= WORK REQUIRED =
Using the records below, repeat exactly the lines from the one holding "The target is" through the one holding "16, 4: 159940890449595309007391699948997002704990", both ends included, and no others.

[Opening INFORMATION section]

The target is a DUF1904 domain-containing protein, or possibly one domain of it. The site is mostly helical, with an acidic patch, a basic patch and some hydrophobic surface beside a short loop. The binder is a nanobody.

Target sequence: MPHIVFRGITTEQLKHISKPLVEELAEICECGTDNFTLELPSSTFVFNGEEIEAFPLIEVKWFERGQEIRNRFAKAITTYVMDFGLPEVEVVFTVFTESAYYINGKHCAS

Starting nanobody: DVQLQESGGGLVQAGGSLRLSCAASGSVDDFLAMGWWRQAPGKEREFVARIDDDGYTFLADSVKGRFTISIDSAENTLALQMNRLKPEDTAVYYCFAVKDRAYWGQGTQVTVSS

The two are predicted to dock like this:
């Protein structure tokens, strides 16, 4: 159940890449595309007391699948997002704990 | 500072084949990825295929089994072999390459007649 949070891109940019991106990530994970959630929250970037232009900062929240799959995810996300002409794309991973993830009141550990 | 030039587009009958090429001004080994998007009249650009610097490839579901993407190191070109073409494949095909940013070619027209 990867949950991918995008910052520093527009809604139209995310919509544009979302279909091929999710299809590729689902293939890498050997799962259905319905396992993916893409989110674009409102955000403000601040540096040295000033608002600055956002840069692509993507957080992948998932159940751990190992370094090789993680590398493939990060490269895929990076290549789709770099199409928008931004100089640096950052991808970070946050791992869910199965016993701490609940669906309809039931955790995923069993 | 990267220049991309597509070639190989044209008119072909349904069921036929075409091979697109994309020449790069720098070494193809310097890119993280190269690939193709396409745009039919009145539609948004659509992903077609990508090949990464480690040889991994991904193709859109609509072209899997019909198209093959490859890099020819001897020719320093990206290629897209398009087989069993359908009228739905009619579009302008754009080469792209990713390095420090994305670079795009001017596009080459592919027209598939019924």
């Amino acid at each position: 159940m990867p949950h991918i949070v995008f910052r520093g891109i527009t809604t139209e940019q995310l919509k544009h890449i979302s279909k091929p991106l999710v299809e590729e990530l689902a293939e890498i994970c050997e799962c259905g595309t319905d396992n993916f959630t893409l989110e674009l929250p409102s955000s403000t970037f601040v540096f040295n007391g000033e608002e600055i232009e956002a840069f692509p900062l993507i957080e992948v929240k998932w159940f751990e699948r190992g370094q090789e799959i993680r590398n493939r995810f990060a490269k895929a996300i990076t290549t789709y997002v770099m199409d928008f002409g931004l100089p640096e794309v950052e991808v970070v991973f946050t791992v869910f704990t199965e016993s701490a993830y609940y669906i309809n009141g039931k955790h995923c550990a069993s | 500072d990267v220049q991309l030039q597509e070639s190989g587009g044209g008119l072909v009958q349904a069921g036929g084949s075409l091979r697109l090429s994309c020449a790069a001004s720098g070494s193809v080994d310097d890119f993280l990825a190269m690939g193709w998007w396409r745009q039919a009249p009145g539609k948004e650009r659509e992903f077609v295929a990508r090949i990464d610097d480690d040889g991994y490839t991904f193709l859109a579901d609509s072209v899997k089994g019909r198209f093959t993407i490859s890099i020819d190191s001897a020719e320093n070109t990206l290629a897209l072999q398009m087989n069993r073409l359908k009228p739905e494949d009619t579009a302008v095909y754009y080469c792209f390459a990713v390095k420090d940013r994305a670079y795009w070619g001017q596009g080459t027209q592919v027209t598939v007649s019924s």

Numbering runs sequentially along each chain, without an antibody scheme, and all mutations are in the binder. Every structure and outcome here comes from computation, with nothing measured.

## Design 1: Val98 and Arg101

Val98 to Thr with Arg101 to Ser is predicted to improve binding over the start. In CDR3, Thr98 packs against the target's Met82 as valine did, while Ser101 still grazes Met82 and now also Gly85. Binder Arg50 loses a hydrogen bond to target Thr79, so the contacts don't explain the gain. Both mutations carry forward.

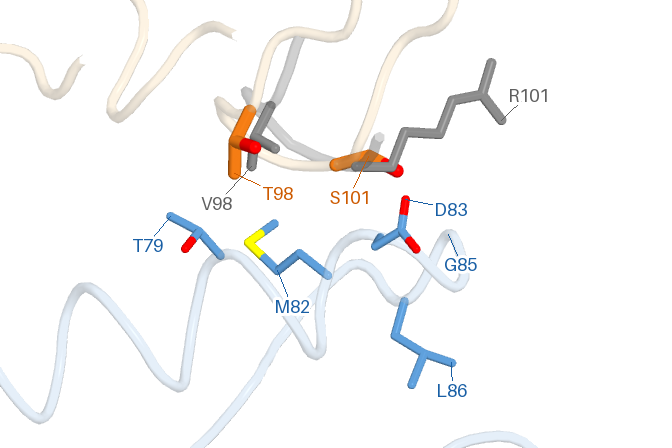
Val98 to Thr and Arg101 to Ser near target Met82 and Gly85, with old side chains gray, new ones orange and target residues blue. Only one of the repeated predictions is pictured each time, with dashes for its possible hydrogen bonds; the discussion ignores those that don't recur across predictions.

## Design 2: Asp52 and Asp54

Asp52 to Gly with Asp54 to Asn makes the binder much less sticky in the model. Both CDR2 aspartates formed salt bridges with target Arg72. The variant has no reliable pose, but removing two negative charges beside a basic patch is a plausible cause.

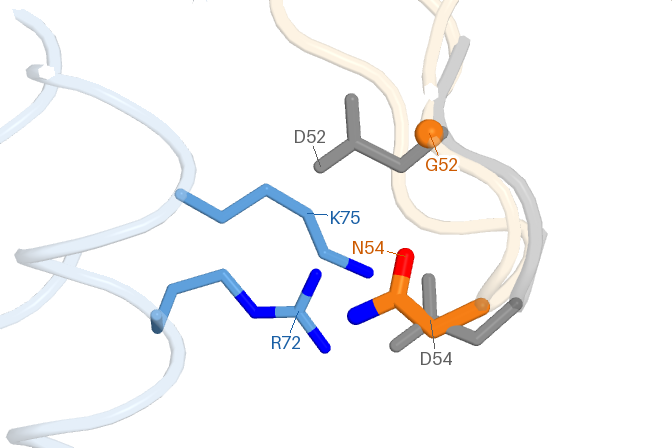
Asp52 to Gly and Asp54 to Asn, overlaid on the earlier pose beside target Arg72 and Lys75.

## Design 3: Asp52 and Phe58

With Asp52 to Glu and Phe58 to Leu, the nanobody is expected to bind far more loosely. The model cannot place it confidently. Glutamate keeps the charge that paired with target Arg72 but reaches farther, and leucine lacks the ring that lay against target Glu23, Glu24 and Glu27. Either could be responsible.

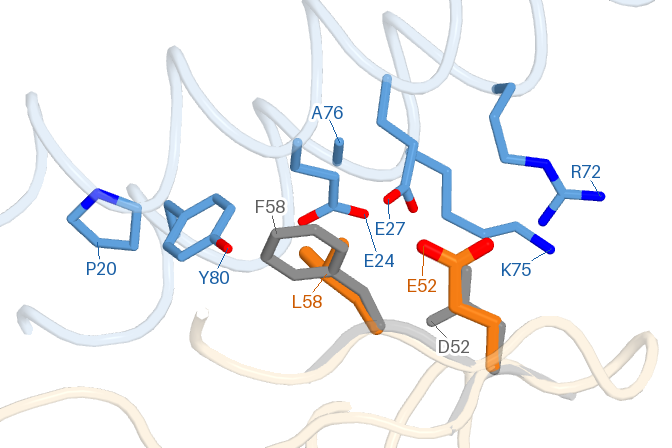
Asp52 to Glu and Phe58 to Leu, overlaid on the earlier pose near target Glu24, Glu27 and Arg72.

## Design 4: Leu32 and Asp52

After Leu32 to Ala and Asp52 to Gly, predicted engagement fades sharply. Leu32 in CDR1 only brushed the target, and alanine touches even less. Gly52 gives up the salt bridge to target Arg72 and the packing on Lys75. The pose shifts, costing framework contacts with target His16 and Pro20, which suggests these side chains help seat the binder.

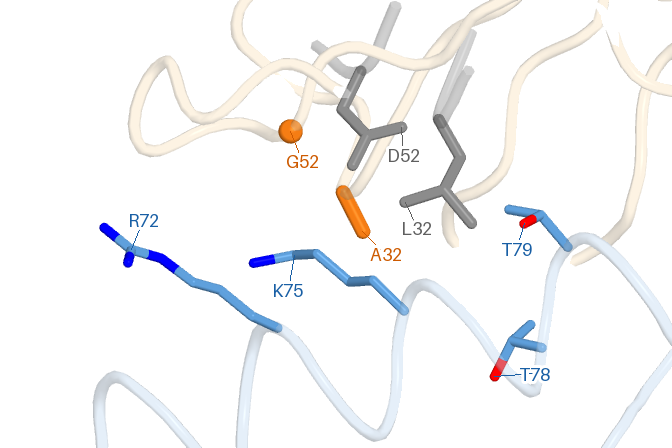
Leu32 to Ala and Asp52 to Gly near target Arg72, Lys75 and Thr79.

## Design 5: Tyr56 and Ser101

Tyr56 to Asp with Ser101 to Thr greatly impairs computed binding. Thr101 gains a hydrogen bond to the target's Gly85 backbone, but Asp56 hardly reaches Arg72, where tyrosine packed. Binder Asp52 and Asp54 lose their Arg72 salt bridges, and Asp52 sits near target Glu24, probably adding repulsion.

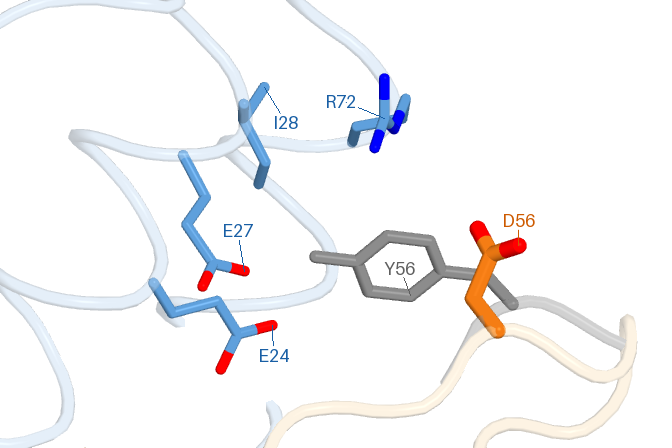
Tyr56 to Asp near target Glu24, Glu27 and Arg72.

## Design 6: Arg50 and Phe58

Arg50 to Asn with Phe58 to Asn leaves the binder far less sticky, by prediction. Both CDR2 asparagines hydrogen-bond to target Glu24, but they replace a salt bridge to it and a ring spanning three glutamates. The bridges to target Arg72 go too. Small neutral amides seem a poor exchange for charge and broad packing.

[Closing INFORMATION section]
[Opening INFORMATION section]

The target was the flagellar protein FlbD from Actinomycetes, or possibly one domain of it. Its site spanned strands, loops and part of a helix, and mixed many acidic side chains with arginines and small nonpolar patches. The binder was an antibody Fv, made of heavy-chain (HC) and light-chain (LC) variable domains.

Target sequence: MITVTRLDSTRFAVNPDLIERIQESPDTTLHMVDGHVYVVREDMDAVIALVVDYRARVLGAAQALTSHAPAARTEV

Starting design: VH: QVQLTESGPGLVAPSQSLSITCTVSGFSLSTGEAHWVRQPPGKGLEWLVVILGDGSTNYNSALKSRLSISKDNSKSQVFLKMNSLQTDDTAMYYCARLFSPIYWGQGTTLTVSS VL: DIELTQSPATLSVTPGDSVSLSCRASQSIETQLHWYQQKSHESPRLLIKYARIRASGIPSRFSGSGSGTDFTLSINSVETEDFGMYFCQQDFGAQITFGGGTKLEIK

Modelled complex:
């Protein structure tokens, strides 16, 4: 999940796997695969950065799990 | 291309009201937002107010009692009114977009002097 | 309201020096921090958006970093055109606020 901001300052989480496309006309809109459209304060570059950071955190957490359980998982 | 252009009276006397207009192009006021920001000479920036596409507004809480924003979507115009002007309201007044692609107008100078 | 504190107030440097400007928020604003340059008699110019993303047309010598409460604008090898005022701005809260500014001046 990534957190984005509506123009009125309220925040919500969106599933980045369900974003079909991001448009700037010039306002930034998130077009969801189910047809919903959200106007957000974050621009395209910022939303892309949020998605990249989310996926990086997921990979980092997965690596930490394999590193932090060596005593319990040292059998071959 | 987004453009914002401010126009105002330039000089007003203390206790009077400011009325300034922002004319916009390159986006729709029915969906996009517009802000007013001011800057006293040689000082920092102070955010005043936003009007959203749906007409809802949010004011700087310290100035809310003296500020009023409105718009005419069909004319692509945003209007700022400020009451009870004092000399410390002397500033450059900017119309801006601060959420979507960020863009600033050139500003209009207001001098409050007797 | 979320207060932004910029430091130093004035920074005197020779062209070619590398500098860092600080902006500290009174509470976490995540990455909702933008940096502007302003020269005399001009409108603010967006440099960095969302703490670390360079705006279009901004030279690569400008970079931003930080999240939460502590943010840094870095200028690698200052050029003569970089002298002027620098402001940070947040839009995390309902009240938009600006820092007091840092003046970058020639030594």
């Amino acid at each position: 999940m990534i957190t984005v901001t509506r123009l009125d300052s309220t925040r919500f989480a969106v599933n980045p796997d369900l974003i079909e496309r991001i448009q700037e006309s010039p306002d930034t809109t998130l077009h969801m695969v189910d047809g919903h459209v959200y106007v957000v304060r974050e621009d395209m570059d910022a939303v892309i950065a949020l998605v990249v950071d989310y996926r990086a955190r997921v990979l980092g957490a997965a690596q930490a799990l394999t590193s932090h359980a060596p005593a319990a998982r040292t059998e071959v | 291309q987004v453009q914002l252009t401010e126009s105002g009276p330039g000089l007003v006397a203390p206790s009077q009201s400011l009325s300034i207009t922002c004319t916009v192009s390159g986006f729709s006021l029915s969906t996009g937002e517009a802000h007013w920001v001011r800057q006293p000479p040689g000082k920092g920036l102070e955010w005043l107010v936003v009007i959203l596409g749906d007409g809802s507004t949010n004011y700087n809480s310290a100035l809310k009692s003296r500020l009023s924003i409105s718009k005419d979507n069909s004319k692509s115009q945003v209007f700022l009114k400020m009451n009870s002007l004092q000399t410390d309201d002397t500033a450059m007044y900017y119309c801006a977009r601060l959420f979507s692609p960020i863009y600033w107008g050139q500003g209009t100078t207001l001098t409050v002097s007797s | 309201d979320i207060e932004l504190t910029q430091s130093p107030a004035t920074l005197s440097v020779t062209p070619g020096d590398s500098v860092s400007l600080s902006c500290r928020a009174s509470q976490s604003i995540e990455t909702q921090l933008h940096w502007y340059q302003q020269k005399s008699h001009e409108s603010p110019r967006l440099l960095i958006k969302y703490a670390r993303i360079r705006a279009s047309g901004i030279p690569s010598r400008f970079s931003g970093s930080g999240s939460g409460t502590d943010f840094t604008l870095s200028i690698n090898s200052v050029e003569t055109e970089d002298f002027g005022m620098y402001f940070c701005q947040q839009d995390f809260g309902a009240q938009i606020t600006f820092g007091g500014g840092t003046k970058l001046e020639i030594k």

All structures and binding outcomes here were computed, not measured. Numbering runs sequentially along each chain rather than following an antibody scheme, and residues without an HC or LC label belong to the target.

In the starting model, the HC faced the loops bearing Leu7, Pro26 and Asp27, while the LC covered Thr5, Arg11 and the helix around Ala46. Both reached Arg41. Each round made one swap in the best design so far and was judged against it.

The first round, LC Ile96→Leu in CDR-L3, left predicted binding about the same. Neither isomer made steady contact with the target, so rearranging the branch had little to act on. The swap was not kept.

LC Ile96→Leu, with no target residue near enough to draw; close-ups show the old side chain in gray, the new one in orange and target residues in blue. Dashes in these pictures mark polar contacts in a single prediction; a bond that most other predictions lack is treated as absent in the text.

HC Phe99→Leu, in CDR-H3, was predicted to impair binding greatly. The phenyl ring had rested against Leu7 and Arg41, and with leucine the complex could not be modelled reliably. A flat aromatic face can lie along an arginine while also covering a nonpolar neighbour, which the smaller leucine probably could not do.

[Closing INFORMATION section]
[Opening INFORMATION section]

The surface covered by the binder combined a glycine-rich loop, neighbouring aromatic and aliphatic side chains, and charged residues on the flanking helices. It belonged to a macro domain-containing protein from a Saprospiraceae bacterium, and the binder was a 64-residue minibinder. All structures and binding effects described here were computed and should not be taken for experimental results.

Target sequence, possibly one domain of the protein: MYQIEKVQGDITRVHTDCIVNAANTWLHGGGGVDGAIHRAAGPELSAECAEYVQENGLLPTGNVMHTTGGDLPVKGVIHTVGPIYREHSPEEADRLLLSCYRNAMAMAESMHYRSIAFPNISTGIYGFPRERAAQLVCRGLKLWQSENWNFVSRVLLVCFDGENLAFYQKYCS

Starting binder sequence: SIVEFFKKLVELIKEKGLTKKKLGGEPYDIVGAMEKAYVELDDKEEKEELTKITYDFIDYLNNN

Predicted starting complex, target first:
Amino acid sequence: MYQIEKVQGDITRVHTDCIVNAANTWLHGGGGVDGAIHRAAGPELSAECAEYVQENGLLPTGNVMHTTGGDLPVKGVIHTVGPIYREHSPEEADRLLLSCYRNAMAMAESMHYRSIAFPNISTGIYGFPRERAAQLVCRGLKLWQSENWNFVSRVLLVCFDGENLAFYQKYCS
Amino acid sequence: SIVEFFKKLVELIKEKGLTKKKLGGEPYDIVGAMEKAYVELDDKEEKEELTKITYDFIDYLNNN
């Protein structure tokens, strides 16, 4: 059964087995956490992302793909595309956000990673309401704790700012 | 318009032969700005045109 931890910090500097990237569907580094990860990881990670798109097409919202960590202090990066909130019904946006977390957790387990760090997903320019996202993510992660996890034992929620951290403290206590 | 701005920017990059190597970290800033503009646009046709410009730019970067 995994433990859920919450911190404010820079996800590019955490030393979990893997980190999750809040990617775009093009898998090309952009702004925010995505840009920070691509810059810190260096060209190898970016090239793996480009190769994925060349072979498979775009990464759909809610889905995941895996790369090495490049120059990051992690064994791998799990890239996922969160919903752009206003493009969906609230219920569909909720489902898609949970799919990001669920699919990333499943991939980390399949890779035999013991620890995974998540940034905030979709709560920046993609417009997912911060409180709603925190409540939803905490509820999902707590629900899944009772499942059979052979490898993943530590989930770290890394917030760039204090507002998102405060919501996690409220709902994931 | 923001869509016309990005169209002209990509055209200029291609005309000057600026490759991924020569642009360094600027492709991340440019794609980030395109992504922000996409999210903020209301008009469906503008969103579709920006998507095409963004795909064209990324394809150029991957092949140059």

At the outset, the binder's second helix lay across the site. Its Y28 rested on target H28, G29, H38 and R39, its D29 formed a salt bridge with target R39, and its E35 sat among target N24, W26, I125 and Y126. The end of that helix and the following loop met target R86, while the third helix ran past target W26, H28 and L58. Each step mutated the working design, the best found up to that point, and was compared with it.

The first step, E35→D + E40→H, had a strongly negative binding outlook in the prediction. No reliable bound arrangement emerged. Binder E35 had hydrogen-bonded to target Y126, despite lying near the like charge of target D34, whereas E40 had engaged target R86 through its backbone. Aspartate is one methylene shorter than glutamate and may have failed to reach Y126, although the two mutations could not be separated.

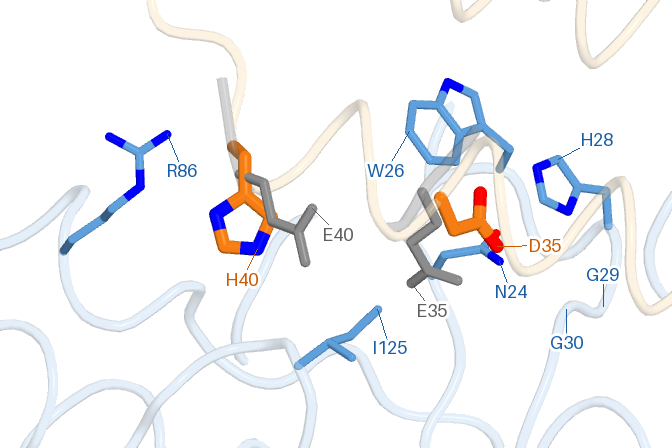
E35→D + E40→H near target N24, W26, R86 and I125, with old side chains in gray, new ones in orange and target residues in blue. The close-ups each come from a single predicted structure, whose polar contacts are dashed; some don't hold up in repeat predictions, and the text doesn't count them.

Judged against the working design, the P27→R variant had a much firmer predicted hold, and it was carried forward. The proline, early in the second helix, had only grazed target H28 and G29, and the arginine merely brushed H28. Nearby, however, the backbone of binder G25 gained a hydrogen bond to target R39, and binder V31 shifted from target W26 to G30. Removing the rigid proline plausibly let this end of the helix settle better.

[Closing INFORMATION section]

= ANSWER TO THIS PROBLEM =
The target is a DUF1904 domain-containing protein, or possibly one domain of it. The site is mostly helical, with an acidic patch, a basic patch and some hydrophobic surface beside a short loop. The binder is a nanobody.

Target sequence: MPHIVFRGITTEQLKHISKPLVEELAEICECGTDNFTLELPSSTFVFNGEEIEAFPLIEVKWFERGQEIRNRFAKAITTYVMDFGLPEVEVVFTVFTESAYYINGKHCAS

Starting nanobody: DVQLQESGGGLVQAGGSLRLSCAASGSVDDFLAMGWWRQAPGKEREFVARIDDDGYTFLADSVKGRFTISIDSAENTLALQMNRLKPEDTAVYYCFAVKDRAYWGQGTQVTVSS

The two are predicted to dock like this:
């Protein structure tokens, strides 16, 4: 159940890449595309007391699948997002704990 | 500072084949990825295929089994072999390459007649 949070891109940019991106990530994970959630929250970037232009900062929240799959995810996300002409794309991973993830009141550990 | 030039587009009958090429001004080994998007009249650009610097490839579901993407190191070109073409494949095909940013070619027209 990867949950991918995008910052520093527009809604139209995310919509544009979302279909091929999710299809590729689902293939890498050997799962259905319905396992993916893409989110674009409102955000403000601040540096040295000033608002600055956002840069692509993507957080992948998932159940751990190992370094090789993680590398493939990060490269895929990076290549789709770099199409928008931004100089640096950052991808970070946050791992869910199965016993701490609940669906309809039931955790995923069993 | 990267220049991309597509070639190989044209008119072909349904069921036929075409091979697109994309020449790069720098070494193809310097890119993280190269690939193709396409745009039919009145539609948004659509992903077609990508090949990464480690040889991994991904193709859109609509072209899997019909198209093959490859890099020819001897020719320093990206290629897209398009087989069993359908009228739905009619579009302008754009080469792209990713390095420090994305670079795009001017596009080459592919027209598939019924």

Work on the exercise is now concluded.